Через несколько лет на юбилейном вечере курса где-то в ресторане она подошла с бокалом вина, чтобы поздравить меня с защитой докторской. Вечер догорал. Мы постояли среди танцующих у разграбленного банкетного стола с красными винными пятнами на скатерти. Больше мы не встречались. Я видел в журналах несколько ее статей по ядерной спектроскопии. Она подписывалась фамилией мужа. Рассказывали, что с мужем она развелась и снова вышла замуж. Недавно второй муж умер. Ее единственная дочь, очень похожая на нее красивая девушка, уехала куда-то далеко, кажется, в Южную Африку…

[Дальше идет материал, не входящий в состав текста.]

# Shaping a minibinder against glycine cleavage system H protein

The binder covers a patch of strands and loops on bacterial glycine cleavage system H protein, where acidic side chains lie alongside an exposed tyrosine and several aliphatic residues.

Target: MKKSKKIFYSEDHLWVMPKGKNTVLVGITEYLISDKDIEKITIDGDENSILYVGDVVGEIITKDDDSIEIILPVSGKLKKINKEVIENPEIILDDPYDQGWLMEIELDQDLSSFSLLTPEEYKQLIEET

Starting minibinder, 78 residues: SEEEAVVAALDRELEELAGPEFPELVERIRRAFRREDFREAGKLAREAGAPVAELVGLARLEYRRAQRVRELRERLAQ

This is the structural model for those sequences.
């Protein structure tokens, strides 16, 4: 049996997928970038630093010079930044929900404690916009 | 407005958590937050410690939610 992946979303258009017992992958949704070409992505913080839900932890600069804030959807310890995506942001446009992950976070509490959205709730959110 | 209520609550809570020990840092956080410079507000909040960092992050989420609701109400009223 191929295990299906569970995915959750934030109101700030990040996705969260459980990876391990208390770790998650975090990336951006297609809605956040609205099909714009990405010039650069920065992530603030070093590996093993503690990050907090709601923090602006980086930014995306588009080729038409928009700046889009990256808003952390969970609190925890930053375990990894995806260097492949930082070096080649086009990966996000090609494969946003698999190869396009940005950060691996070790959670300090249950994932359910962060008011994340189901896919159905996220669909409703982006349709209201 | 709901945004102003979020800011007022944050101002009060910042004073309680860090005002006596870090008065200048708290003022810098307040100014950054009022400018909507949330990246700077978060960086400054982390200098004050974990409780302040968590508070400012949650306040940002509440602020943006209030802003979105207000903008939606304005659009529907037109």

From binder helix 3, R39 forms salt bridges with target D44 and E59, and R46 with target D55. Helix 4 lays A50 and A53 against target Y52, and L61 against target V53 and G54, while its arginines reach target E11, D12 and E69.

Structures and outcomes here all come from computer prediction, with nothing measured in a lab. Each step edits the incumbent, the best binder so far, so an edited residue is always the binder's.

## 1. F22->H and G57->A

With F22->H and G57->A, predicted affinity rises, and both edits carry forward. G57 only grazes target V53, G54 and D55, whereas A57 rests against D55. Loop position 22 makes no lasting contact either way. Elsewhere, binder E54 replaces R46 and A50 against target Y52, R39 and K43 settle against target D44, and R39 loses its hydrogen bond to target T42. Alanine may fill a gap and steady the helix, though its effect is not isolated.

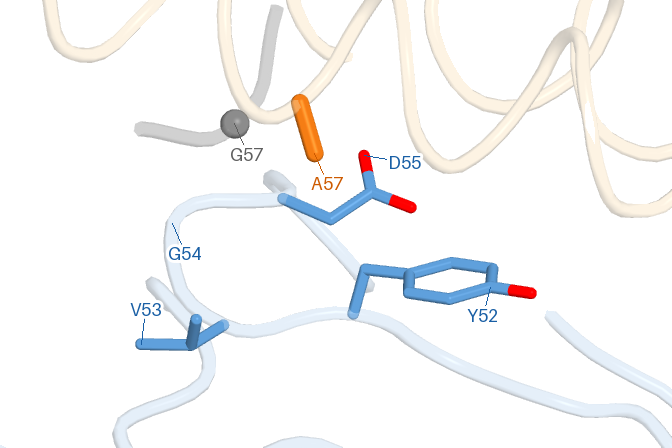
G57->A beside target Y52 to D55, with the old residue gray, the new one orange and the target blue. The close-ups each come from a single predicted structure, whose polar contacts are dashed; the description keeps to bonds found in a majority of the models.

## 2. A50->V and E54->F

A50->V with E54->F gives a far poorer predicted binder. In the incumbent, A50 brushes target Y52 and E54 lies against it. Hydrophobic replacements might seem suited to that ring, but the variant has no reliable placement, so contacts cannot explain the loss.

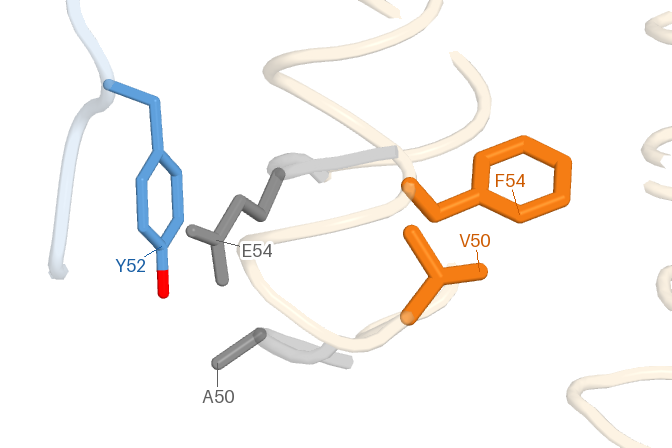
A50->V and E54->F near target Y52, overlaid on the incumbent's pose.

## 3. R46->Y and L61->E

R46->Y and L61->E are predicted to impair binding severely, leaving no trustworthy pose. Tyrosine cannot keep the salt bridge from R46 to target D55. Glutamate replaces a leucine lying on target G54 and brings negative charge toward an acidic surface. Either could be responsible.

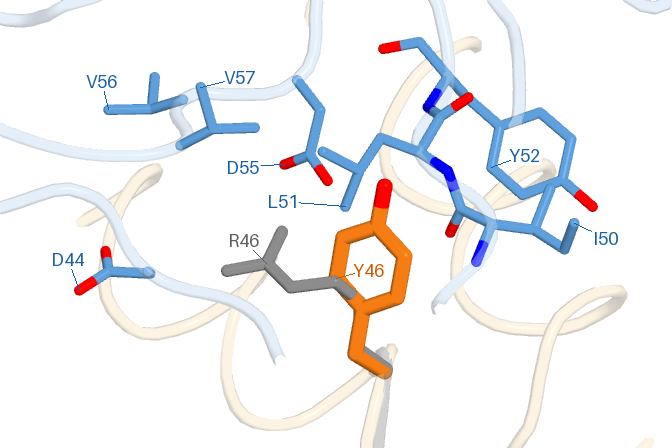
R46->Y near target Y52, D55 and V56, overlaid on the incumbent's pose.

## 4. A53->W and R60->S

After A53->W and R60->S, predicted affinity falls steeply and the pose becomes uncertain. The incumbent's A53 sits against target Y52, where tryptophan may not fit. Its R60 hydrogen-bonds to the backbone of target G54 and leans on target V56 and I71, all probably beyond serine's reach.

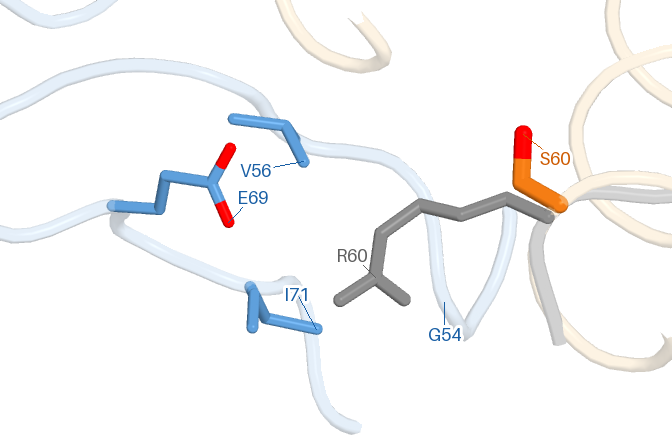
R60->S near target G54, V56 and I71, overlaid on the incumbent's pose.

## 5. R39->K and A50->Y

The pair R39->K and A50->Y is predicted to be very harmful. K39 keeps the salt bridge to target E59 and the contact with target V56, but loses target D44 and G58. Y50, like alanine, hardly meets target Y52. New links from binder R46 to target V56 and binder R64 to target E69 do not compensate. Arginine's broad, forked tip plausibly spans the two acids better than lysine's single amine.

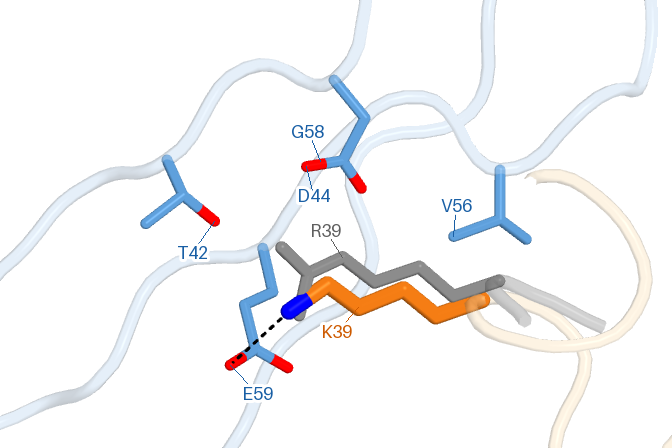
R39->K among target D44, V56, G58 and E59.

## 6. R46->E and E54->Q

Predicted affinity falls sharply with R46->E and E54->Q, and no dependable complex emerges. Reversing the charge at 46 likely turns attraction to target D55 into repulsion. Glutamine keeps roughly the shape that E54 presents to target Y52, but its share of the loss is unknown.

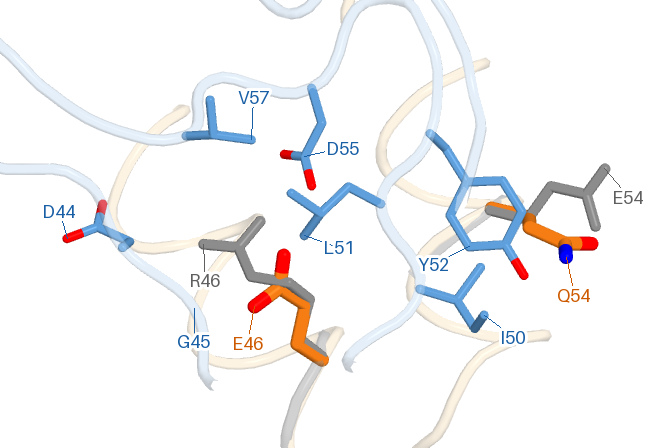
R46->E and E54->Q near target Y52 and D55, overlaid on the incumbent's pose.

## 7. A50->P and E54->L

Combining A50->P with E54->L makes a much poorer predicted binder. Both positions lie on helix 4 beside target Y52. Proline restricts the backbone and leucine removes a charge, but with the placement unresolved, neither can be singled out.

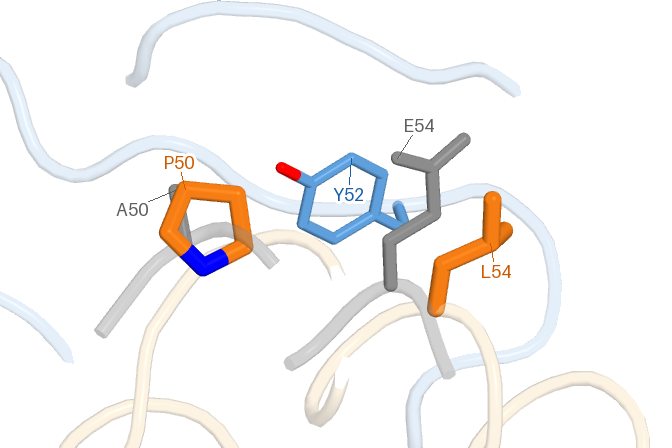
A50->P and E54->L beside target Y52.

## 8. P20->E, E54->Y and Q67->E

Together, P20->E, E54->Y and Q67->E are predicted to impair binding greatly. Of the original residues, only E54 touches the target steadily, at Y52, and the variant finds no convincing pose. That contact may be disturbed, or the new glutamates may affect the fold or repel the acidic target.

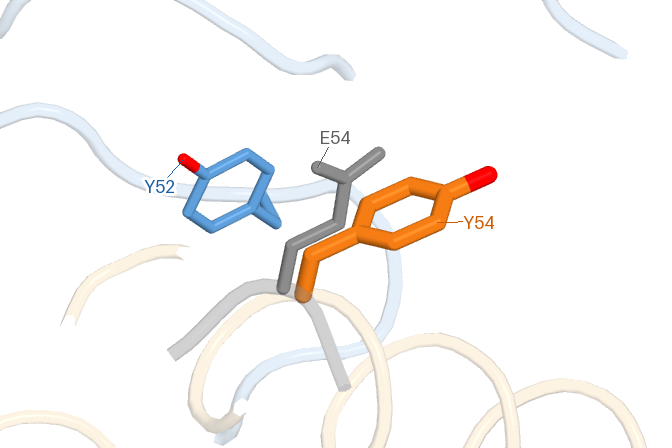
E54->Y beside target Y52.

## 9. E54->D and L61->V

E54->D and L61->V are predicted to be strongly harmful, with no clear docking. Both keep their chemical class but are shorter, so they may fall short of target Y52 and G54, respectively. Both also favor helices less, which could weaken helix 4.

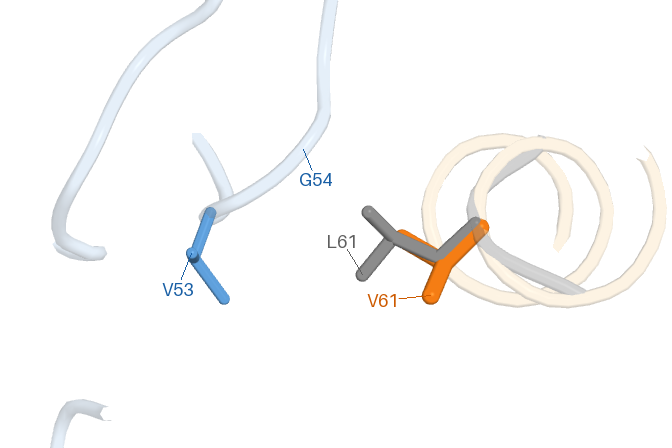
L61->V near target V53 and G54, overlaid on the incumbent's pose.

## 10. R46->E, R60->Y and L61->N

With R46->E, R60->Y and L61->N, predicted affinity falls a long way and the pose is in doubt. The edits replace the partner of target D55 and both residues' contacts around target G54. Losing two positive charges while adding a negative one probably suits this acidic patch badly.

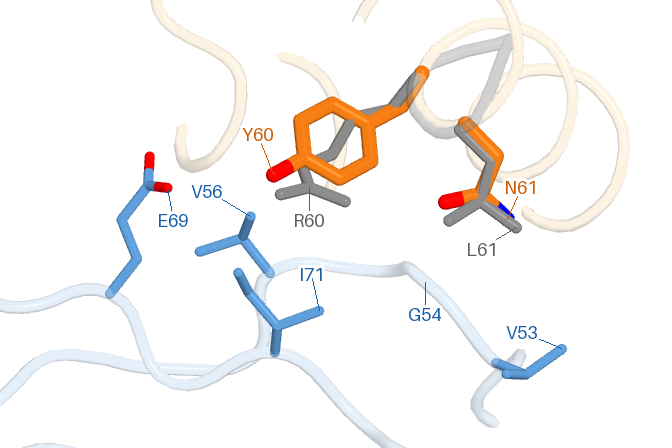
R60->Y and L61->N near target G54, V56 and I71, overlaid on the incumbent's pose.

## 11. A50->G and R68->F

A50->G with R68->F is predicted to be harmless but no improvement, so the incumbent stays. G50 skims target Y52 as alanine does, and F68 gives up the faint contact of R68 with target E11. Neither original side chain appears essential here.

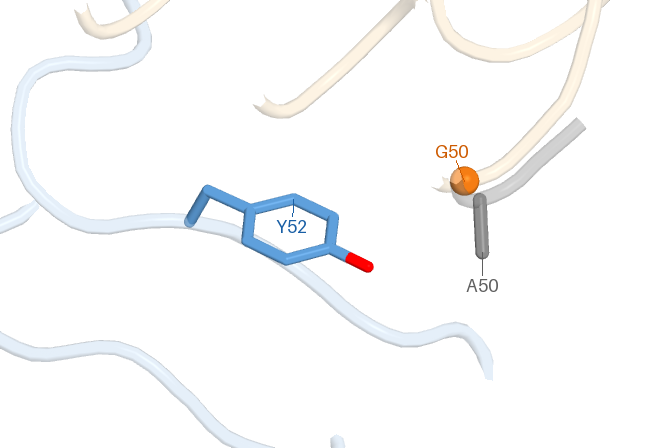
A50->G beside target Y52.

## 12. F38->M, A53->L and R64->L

Я оглянулся на соседей. Они собрались уходить. Юноша-негр, забросив рюкзак на плечо, свободной рукой обнимал свою белую, а точнее рыжую, подругу. Уж не Зинаидой ли ее зовут, подумал я. Да нет, если она из местных, то ее предки — какие-нибудь англичане или ирландцы, а у них таких имен не бывает. И пара, о чем-то весело болтая, направилась к воротам, выходившим на Harvard Square. Я подумал, что и мне пора. Пора возвращаться в библиотеку, где меня ждала княгиня Зинаида. Мой перерыв сильно затянулся.